Most of my other complaints with the game with details and minor annoyances. The game places the player against an incredible number of enemies, often simultaneously, but aside form the bosses almost all of them look alike. There is some variation through all of the stages and stories, but for the most part, you fight the same guys over and over. It is really a shame that a game with such detailed and beautiful graphics has to use the same character models over, and over, and over. The targeting system used by the game’s boss fights is equally annoying. It works, don’t get me wrong, but it isn’t as effective as it should be, especially when you combine it with the buggy camera system. Considering that many of the bosses that you face in the game either have attacks that manipulate the environment around you or perhaps send waves of sacrificial foes at you, it doesn’t make sense to concentrate your focus on the boss their self all of the time. Often times players will be blindsided from an environmental attack or annoying support enemies because the camera forces them to focus on the boss character. The good thing is that the camera lock can be turned off, but then again, as soon as you turn it off, you usually end up in a position where it is needed or convenient.
Gamers will also notice an incredibly unreliable hit detection system when it comes to interaction with the environment. This is particularly noticeable doing times where the player yields large weapons like poles or spears. The game pretty much just allows these weapons to pass through the environment without issue; the only impact they have on the world is when you swing them in an attack motion. If you come across a particularly narrow allow that is barely wide enough for your player to get through alone, go ahead and grab that giant steel girder lying on the road and head through it because it will magically pass right through the walls and continue on with you to the other side. This problem also becomes noticeable throughout the Legend Modes’ various platforming sections; there are some portions of the game, albeit a very small amount, where players will have to traverse some areas and environments in typical platforming fashion. This will involve the scaling of various walls and jumping from roof to roof. If you combine the often wonky camera system with an unreliable hit-detecting environment, you will find some very frustrating moments in the game. Fortunately, these platforming sections are few and far between and are no means gamebreakers, but in todays day and age of technology, details and issues like this should be addressed during the game’s production.

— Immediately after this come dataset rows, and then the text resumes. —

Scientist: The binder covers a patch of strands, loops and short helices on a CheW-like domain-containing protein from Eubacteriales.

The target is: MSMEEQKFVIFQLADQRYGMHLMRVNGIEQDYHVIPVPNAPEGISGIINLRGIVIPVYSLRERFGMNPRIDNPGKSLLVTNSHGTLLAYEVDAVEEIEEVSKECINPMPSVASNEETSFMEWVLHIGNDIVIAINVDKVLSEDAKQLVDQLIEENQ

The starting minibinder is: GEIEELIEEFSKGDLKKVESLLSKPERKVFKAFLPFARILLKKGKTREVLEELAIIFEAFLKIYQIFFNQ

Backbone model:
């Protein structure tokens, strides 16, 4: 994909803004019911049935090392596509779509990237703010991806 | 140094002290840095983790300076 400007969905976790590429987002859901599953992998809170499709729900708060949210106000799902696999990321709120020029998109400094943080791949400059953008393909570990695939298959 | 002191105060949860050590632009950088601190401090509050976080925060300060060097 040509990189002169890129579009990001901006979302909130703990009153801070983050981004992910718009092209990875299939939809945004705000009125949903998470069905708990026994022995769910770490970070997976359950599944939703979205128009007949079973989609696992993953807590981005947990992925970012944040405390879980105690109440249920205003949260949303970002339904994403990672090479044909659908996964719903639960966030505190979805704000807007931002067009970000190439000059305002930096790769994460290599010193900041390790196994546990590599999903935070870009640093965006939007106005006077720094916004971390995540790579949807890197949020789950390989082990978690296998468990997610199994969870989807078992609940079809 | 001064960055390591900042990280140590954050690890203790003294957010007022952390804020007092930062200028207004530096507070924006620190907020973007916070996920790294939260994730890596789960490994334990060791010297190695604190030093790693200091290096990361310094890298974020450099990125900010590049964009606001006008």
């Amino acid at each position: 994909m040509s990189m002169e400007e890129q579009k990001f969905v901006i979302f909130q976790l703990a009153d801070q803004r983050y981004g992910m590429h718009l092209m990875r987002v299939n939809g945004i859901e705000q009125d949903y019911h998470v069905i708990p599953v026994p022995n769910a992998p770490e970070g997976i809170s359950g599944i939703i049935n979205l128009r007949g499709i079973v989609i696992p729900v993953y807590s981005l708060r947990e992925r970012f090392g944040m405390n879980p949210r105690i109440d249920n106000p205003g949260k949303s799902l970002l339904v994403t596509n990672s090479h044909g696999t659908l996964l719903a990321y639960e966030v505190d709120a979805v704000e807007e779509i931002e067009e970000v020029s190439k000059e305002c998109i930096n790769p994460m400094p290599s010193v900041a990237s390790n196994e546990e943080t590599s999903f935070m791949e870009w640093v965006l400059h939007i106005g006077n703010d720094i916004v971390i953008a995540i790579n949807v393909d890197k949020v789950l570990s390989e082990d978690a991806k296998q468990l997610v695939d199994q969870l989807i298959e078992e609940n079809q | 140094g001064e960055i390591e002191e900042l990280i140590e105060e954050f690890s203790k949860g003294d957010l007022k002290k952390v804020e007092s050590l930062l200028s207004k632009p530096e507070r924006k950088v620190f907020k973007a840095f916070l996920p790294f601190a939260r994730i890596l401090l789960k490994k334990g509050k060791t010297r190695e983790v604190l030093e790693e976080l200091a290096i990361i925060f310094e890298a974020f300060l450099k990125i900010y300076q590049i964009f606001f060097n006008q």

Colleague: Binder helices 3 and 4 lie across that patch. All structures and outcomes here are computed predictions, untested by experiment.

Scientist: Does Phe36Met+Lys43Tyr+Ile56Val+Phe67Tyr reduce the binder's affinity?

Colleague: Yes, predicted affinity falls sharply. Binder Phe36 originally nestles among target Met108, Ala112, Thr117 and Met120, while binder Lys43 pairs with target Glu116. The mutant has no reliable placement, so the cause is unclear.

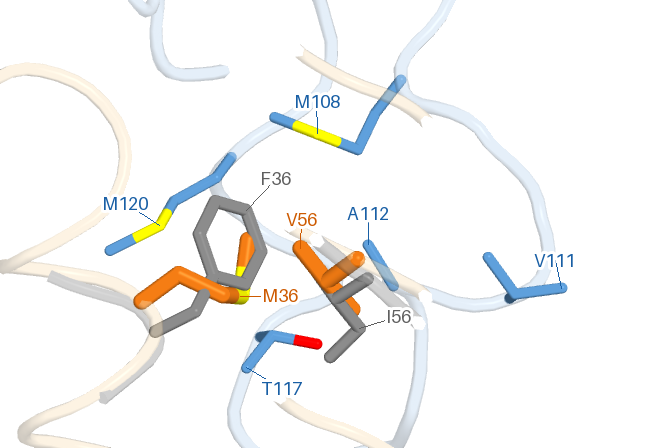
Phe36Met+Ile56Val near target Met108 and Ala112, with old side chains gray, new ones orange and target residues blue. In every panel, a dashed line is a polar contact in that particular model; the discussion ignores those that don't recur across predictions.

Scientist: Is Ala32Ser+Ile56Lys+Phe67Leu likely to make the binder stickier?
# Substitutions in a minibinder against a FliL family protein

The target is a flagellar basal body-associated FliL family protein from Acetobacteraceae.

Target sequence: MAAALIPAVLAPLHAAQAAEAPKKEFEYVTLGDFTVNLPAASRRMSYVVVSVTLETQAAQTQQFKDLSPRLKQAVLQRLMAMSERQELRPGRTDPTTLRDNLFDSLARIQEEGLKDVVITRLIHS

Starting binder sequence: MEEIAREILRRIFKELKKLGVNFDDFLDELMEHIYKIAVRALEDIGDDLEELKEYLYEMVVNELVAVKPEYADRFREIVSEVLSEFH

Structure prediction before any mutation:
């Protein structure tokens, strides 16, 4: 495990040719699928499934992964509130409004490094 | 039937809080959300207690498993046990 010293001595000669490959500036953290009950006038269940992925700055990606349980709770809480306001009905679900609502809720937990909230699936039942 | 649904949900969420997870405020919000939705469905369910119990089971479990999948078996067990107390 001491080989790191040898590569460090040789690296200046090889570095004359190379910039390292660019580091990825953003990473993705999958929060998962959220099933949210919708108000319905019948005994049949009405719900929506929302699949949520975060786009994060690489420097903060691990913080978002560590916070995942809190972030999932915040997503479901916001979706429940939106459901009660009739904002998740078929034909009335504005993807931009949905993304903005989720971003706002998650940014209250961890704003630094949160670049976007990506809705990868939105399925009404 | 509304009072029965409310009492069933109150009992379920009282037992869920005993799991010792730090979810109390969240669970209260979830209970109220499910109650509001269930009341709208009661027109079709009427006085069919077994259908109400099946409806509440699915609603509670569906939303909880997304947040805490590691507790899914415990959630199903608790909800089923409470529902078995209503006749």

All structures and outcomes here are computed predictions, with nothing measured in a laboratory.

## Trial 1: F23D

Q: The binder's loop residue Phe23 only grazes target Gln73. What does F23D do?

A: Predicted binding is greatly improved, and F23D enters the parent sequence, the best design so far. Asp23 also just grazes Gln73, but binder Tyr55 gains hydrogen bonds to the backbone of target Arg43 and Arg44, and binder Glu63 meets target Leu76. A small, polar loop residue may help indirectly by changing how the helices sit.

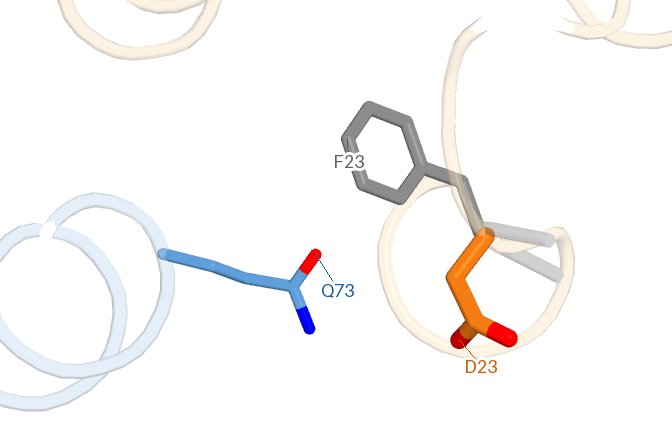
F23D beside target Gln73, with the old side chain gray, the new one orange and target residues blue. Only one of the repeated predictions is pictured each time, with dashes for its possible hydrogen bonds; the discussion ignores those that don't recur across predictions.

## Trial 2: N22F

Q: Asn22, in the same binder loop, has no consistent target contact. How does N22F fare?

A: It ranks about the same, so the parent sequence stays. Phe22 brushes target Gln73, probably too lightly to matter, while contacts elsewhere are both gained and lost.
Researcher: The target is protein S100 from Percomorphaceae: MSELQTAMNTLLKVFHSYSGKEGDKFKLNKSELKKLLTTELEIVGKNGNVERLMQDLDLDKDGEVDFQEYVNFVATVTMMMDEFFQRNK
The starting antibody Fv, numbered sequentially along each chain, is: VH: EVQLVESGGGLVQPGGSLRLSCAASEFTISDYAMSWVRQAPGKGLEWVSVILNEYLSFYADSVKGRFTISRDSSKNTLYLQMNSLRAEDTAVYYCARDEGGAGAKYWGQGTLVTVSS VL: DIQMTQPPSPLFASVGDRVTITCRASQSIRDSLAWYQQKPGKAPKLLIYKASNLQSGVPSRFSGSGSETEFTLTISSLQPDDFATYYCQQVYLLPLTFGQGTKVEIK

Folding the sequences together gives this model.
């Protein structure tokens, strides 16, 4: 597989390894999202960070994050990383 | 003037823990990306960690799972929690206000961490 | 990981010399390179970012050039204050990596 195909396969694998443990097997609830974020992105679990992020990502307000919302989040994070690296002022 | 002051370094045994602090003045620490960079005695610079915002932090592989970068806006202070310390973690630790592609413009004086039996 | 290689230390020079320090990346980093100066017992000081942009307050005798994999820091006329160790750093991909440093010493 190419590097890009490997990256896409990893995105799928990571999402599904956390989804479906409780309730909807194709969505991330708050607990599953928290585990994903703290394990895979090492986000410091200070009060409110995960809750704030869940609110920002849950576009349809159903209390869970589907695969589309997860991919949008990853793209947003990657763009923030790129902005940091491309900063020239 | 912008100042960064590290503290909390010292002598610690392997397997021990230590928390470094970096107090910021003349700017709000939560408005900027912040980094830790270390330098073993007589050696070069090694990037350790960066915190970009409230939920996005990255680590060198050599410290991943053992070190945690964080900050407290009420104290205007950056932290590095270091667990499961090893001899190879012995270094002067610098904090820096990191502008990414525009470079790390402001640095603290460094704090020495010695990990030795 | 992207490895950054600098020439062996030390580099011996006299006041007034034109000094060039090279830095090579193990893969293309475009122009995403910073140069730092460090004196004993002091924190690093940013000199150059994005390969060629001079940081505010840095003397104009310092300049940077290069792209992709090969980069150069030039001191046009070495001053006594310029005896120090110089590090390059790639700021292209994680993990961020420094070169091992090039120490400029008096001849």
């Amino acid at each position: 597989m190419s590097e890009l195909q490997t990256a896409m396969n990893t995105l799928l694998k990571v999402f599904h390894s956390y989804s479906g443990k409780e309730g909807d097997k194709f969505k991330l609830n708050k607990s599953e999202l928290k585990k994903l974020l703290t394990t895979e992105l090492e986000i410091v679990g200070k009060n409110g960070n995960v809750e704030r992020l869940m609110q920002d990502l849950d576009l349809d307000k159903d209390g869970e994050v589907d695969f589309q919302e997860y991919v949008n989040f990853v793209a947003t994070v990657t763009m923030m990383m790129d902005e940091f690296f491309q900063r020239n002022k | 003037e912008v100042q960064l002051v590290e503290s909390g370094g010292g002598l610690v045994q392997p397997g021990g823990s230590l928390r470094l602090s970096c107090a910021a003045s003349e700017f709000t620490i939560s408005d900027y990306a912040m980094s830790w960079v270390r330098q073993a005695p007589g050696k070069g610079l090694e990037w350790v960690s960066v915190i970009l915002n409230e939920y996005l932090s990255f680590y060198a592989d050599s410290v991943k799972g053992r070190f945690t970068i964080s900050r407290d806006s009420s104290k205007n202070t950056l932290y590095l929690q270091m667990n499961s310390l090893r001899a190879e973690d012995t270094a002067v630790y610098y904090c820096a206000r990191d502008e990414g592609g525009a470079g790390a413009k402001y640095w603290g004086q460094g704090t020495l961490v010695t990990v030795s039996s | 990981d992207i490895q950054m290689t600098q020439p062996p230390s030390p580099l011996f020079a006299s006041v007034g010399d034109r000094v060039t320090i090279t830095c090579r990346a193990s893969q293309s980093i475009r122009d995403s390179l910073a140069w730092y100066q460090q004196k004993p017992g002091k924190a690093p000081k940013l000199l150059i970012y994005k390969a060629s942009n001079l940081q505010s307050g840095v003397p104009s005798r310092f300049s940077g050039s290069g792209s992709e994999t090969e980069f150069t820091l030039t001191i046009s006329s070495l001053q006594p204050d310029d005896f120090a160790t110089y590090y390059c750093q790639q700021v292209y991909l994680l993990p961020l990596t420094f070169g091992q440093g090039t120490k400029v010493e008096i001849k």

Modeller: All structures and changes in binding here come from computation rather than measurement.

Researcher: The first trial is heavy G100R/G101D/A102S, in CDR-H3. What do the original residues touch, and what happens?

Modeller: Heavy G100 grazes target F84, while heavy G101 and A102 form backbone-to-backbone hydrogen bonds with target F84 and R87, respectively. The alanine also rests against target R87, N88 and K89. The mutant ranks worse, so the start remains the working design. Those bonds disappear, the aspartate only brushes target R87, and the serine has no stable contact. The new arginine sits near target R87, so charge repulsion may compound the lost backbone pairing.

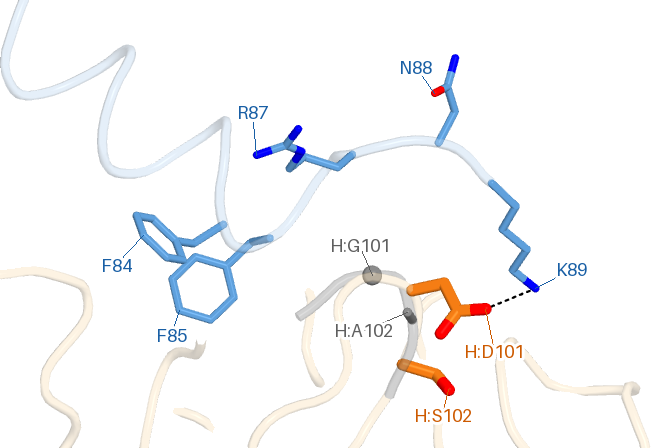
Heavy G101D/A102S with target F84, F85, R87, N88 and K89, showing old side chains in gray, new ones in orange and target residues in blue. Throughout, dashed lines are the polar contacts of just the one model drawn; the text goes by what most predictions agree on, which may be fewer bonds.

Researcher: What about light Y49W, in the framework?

* The product in this article was sent to us by the developer/company for review.
Fans of the anime will absolutely love Fist of the North Star: Ken’s Rage. Other gamers may not love the game quite as much but will find a solid and enjoyable adventure from start to finish. The game has some basic issues that really should have been addressed prior to release, mainly in the camera and hit detection systems, but fortunately the strength of the tale being told and the polish on the complete package help to overcome those issues and cap off an incredibly suiting presentation of a truly historic anime franchise.